(Source data begins)
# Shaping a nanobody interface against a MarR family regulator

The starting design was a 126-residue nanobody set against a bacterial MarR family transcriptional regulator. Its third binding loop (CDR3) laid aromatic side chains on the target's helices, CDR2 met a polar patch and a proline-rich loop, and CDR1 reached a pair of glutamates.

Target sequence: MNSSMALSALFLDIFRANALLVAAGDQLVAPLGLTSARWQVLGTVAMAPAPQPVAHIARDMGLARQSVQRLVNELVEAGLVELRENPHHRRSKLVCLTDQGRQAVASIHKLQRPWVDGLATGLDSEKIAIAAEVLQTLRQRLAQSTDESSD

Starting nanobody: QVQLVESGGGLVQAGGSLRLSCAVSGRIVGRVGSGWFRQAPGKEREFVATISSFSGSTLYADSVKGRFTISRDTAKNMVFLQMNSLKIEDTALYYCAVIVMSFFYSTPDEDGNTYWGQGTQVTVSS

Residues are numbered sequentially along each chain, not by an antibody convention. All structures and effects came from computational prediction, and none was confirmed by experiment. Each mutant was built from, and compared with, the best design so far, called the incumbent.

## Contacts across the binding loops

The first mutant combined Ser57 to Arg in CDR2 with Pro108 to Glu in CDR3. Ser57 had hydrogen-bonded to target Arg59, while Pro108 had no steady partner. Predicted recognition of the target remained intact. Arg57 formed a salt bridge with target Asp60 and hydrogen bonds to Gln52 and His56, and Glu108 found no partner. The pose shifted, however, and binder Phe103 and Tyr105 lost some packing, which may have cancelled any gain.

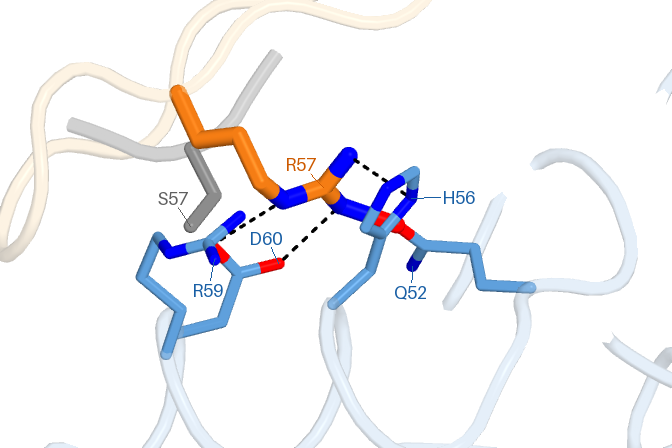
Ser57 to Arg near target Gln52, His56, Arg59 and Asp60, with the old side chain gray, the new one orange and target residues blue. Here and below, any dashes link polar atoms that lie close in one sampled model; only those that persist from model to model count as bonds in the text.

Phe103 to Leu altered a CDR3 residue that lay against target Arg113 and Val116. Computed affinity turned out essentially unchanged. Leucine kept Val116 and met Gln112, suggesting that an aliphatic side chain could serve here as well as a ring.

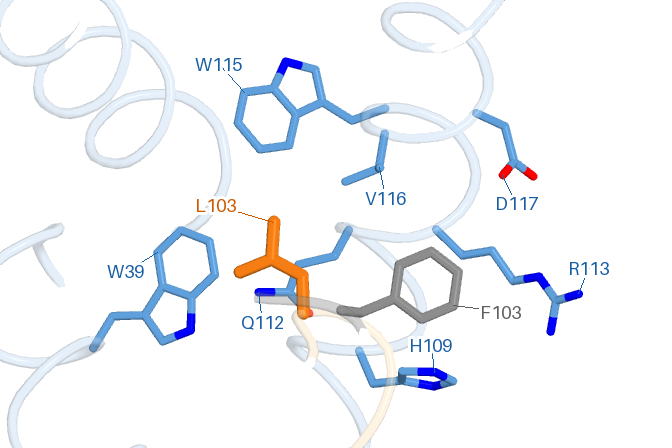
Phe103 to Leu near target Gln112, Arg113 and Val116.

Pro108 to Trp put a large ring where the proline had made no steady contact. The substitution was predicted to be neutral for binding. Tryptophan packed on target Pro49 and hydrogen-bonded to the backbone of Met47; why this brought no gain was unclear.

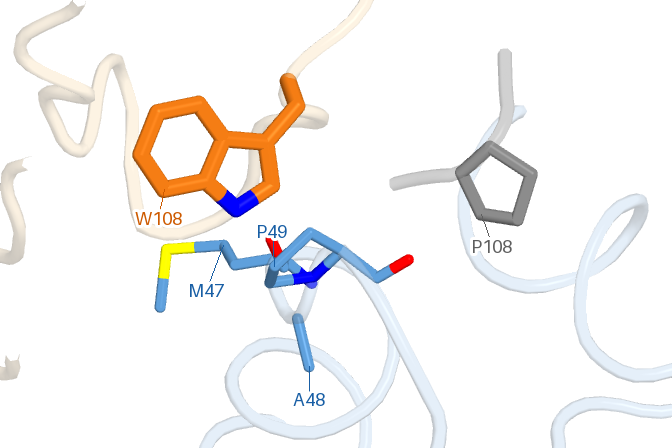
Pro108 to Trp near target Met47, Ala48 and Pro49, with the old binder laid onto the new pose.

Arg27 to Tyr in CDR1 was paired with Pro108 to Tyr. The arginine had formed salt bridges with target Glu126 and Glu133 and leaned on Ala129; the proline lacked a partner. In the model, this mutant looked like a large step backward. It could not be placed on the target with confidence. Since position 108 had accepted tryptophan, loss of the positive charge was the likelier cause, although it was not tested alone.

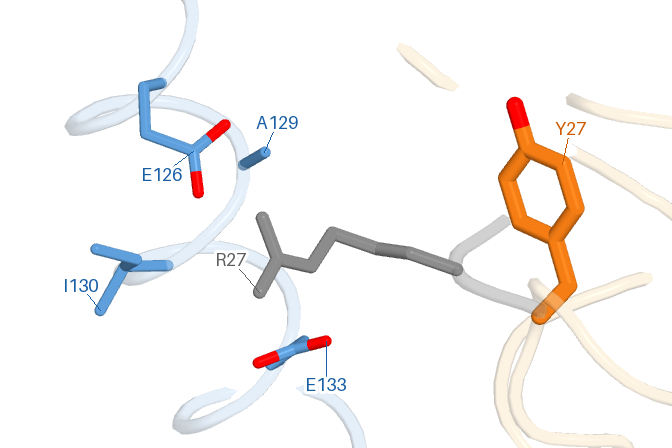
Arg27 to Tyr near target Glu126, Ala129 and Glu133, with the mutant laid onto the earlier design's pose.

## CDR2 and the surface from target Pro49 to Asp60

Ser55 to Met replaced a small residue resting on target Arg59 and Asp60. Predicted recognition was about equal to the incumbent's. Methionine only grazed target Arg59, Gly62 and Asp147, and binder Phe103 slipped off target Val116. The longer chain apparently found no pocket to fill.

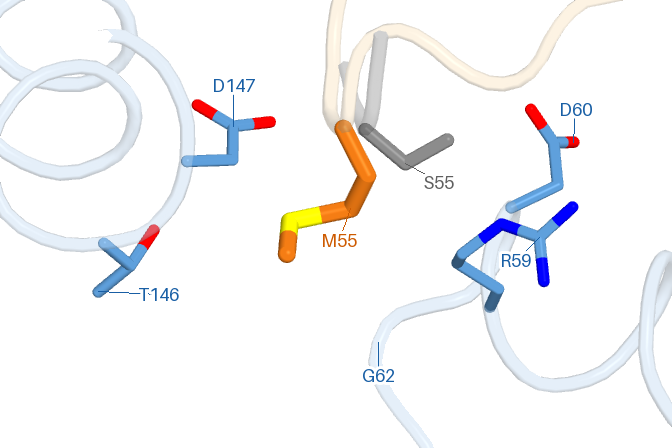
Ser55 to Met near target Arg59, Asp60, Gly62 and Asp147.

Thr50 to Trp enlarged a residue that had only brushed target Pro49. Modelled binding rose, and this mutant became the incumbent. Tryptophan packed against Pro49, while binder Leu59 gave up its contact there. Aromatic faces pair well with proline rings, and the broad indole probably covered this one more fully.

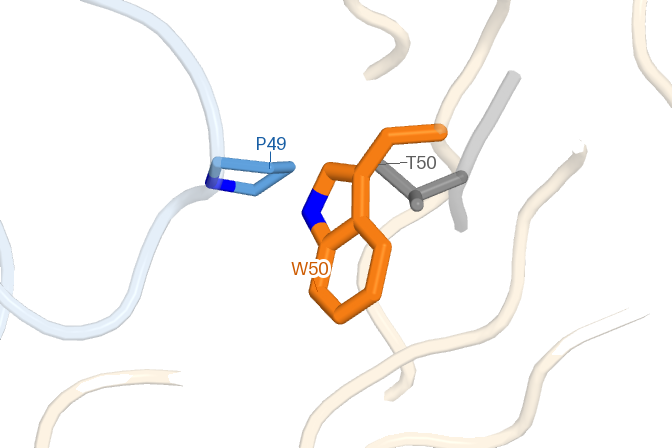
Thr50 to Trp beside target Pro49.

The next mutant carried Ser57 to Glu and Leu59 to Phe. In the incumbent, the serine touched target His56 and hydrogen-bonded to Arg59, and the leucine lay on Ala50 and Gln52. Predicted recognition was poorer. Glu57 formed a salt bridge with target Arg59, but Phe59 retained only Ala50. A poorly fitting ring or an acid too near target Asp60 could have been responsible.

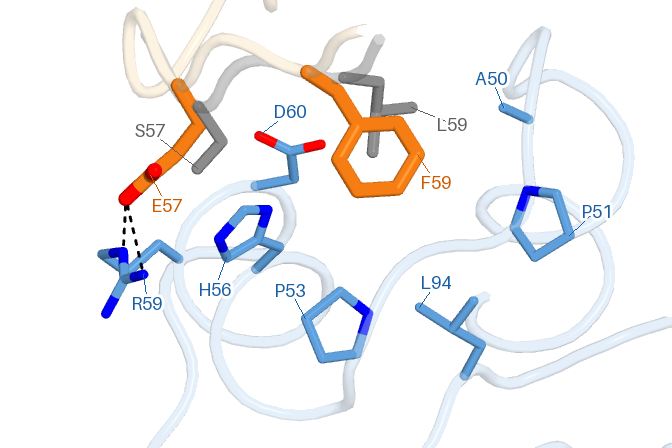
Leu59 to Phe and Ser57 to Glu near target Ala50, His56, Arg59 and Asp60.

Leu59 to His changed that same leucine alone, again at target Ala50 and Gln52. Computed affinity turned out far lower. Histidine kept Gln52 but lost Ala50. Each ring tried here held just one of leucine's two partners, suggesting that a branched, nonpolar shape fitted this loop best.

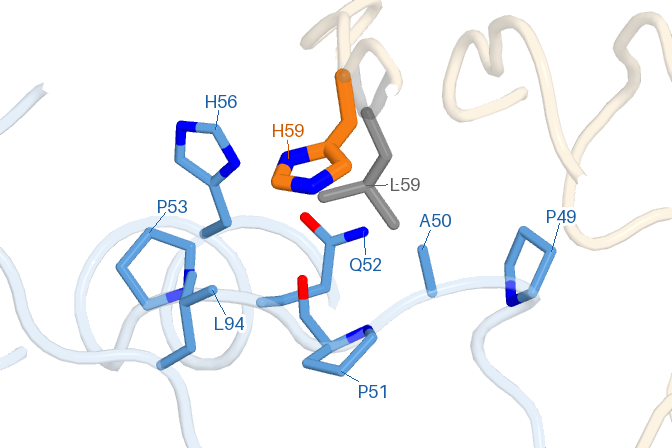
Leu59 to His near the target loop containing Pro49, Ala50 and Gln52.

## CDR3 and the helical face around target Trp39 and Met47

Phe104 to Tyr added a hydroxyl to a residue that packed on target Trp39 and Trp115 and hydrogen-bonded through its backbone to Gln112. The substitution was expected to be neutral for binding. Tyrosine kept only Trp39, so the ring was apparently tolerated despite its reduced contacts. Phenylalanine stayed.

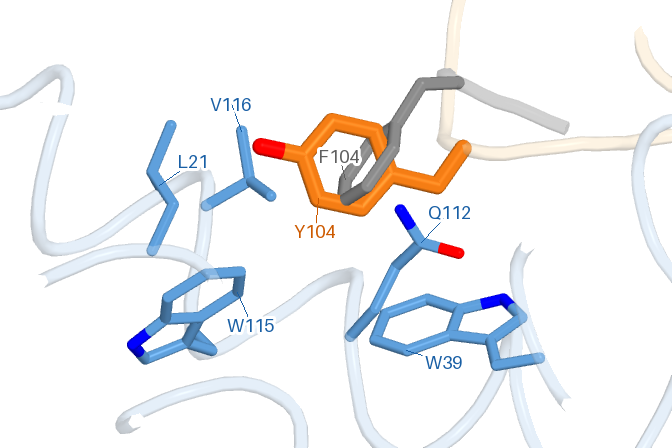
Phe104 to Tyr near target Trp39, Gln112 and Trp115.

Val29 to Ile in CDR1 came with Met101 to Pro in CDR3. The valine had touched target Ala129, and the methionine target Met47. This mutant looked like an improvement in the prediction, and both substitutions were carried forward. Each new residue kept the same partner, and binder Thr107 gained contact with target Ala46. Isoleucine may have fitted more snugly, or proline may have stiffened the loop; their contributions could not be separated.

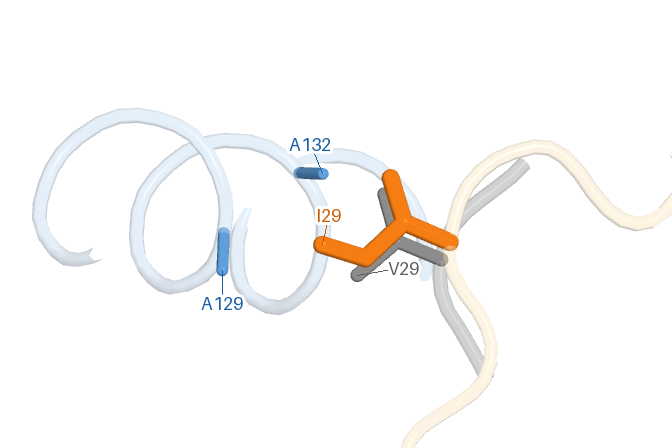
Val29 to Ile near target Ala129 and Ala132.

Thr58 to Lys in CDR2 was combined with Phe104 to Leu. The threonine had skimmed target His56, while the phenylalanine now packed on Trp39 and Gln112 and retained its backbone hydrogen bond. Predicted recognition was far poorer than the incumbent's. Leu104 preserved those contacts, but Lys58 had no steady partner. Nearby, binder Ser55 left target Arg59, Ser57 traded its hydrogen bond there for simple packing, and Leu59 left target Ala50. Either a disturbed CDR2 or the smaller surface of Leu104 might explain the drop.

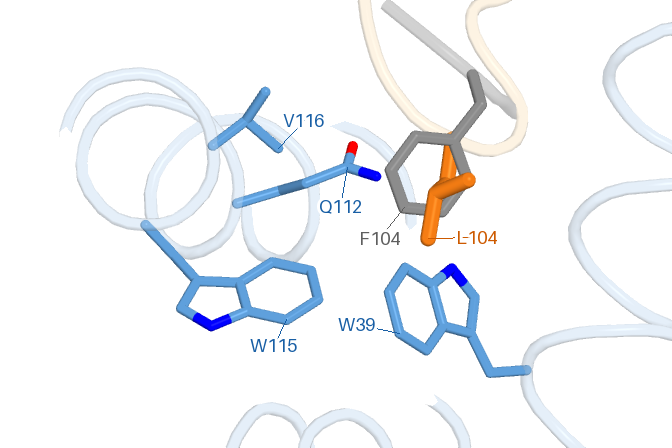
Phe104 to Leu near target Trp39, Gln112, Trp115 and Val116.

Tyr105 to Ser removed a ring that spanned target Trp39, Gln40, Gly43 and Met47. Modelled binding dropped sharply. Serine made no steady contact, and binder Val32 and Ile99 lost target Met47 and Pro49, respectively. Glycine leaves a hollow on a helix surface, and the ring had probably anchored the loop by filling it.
(Source data ends)
» **Instructions to follow**
Please leave the images out and retype the rest of the material exactly.

» **Solution to the exercise**
# Shaping a nanobody interface against a MarR family regulator

The starting design was a 126-residue nanobody set against a bacterial MarR family transcriptional regulator. Its third binding loop (CDR3) laid aromatic side chains on the target's helices, CDR2 met a polar patch and a proline-rich loop, and CDR1 reached a pair of glutamates.

Target sequence: MNSSMALSALFLDIFRANALLVAAGDQLVAPLGLTSARWQVLGTVAMAPAPQPVAHIARDMGLARQSVQRLVNELVEAGLVELRENPHHRRSKLVCLTDQGRQAVASIHKLQRPWVDGLATGLDSEKIAIAAEVLQTLRQRLAQSTDESSD

Starting nanobody: QVQLVESGGGLVQAGGSLRLSCAVSGRIVGRVGSGWFRQAPGKEREFVATISSFSGSTLYADSVKGRFTISRDTAKNMVFLQMNSLKIEDTALYYCAVIVMSFFYSTPDEDGNTYWGQGTQVTVSS

Residues are numbered sequentially along each chain, not by an antibody convention. All structures and effects came from computational prediction, and none was confirmed by experiment. Each mutant was built from, and compared with, the best design so far, called the incumbent.

## Contacts across the binding loops

The first mutant combined Ser57 to Arg in CDR2 with Pro108 to Glu in CDR3. Ser57 had hydrogen-bonded to target Arg59, while Pro108 had no steady partner. Predicted recognition of the target remained intact. Arg57 formed a salt bridge with target Asp60 and hydrogen bonds to Gln52 and His56, and Glu108 found no partner. The pose shifted, however, and binder Phe103 and Tyr105 lost some packing, which may have cancelled any gain.

Ser57 to Arg near target Gln52, His56, Arg59 and Asp60, with the old side chain gray, the new one orange and target residues blue. Here and below, any dashes link polar atoms that lie close in one sampled model; only those that persist from model to model count as bonds in the text.

Phe103 to Leu altered a CDR3 residue that lay against target Arg113 and Val116. Computed affinity turned out essentially unchanged. Leucine kept Val116 and met Gln112, suggesting that an aliphatic side chain could serve here as well as a ring.

Phe103 to Leu near target Gln112, Arg113 and Val116.

Pro108 to Trp put a large ring where the proline had made no steady contact. The substitution was predicted to be neutral for binding. Tryptophan packed on target Pro49 and hydrogen-bonded to the backbone of Met47; why this brought no gain was unclear.

Pro108 to Trp near target Met47, Ala48 and Pro49, with the old binder laid onto the new pose.

Arg27 to Tyr in CDR1 was paired with Pro108 to Tyr. The arginine had formed salt bridges with target Glu126 and Glu133 and leaned on Ala129; the proline lacked a partner. In the model, this mutant looked like a large step backward. It could not be placed on the target with confidence. Since position 108 had accepted tryptophan, loss of the positive charge was the likelier cause, although it was not tested alone.

Arg27 to Tyr near target Glu126, Ala129 and Glu133, with the mutant laid onto the earlier design's pose.

## CDR2 and the surface from target Pro49 to Asp60

Ser55 to Met replaced a small residue resting on target Arg59 and Asp60. Predicted recognition was about equal to the incumbent's. Methionine only grazed target Arg59, Gly62 and Asp147, and binder Phe103 slipped off target Val116. The longer chain apparently found no pocket to fill.

Ser55 to Met near target Arg59, Asp60, Gly62 and Asp147.

Thr50 to Trp enlarged a residue that had only brushed target Pro49. Modelled binding rose, and this mutant became the incumbent. Tryptophan packed against Pro49, while binder Leu59 gave up its contact there. Aromatic faces pair well with proline rings, and the broad indole probably covered this one more fully.

Thr50 to Trp beside target Pro49.

The next mutant carried Ser57 to Glu and Leu59 to Phe. In the incumbent, the serine touched target His56 and hydrogen-bonded to Arg59, and the leucine lay on Ala50 and Gln52. Predicted recognition was poorer. Glu57 formed a salt bridge with target Arg59, but Phe59 retained only Ala50. A poorly fitting ring or an acid too near target Asp60 could have been responsible.

Leu59 to Phe and Ser57 to Glu near target Ala50, His56, Arg59 and Asp60.

Leu59 to His changed that same leucine alone, again at target Ala50 and Gln52. Computed affinity turned out far lower. Histidine kept Gln52 but lost Ala50. Each ring tried here held just one of leucine's two partners, suggesting that a branched, nonpolar shape fitted this loop best.

Leu59 to His near the target loop containing Pro49, Ala50 and Gln52.

## CDR3 and the helical face around target Trp39 and Met47

Phe104 to Tyr added a hydroxyl to a residue that packed on target Trp39 and Trp115 and hydrogen-bonded through its backbone to Gln112. The substitution was expected to be neutral for binding. Tyrosine kept only Trp39, so the ring was apparently tolerated despite its reduced contacts. Phenylalanine stayed.

Phe104 to Tyr near target Trp39, Gln112 and Trp115.

Val29 to Ile in CDR1 came with Met101 to Pro in CDR3. The valine had touched target Ala129, and the methionine target Met47. This mutant looked like an improvement in the prediction, and both substitutions were carried forward. Each new residue kept the same partner, and binder Thr107 gained contact with target Ala46. Isoleucine may have fitted more snugly, or proline may have stiffened the loop; their contributions could not be separated.

Val29 to Ile near target Ala129 and Ala132.

Thr58 to Lys in CDR2 was combined with Phe104 to Leu. The threonine had skimmed target His56, while the phenylalanine now packed on Trp39 and Gln112 and retained its backbone hydrogen bond. Predicted recognition was far poorer than the incumbent's. Leu104 preserved those contacts, but Lys58 had no steady partner. Nearby, binder Ser55 left target Arg59, Ser57 traded its hydrogen bond there for simple packing, and Leu59 left target Ala50. Either a disturbed CDR2 or the smaller surface of Leu104 might explain the drop.

Phe104 to Leu near target Trp39, Gln112, Trp115 and Val116.

Tyr105 to Ser removed a ring that spanned target Trp39, Gln40, Gly43 and Met47. Modelled binding dropped sharply. Serine made no steady contact, and binder Val32 and Ile99 lost target Met47 and Pro49, respectively. Glycine leaves a hollow on a helix surface, and the ring had probably anchored the loop by filling it.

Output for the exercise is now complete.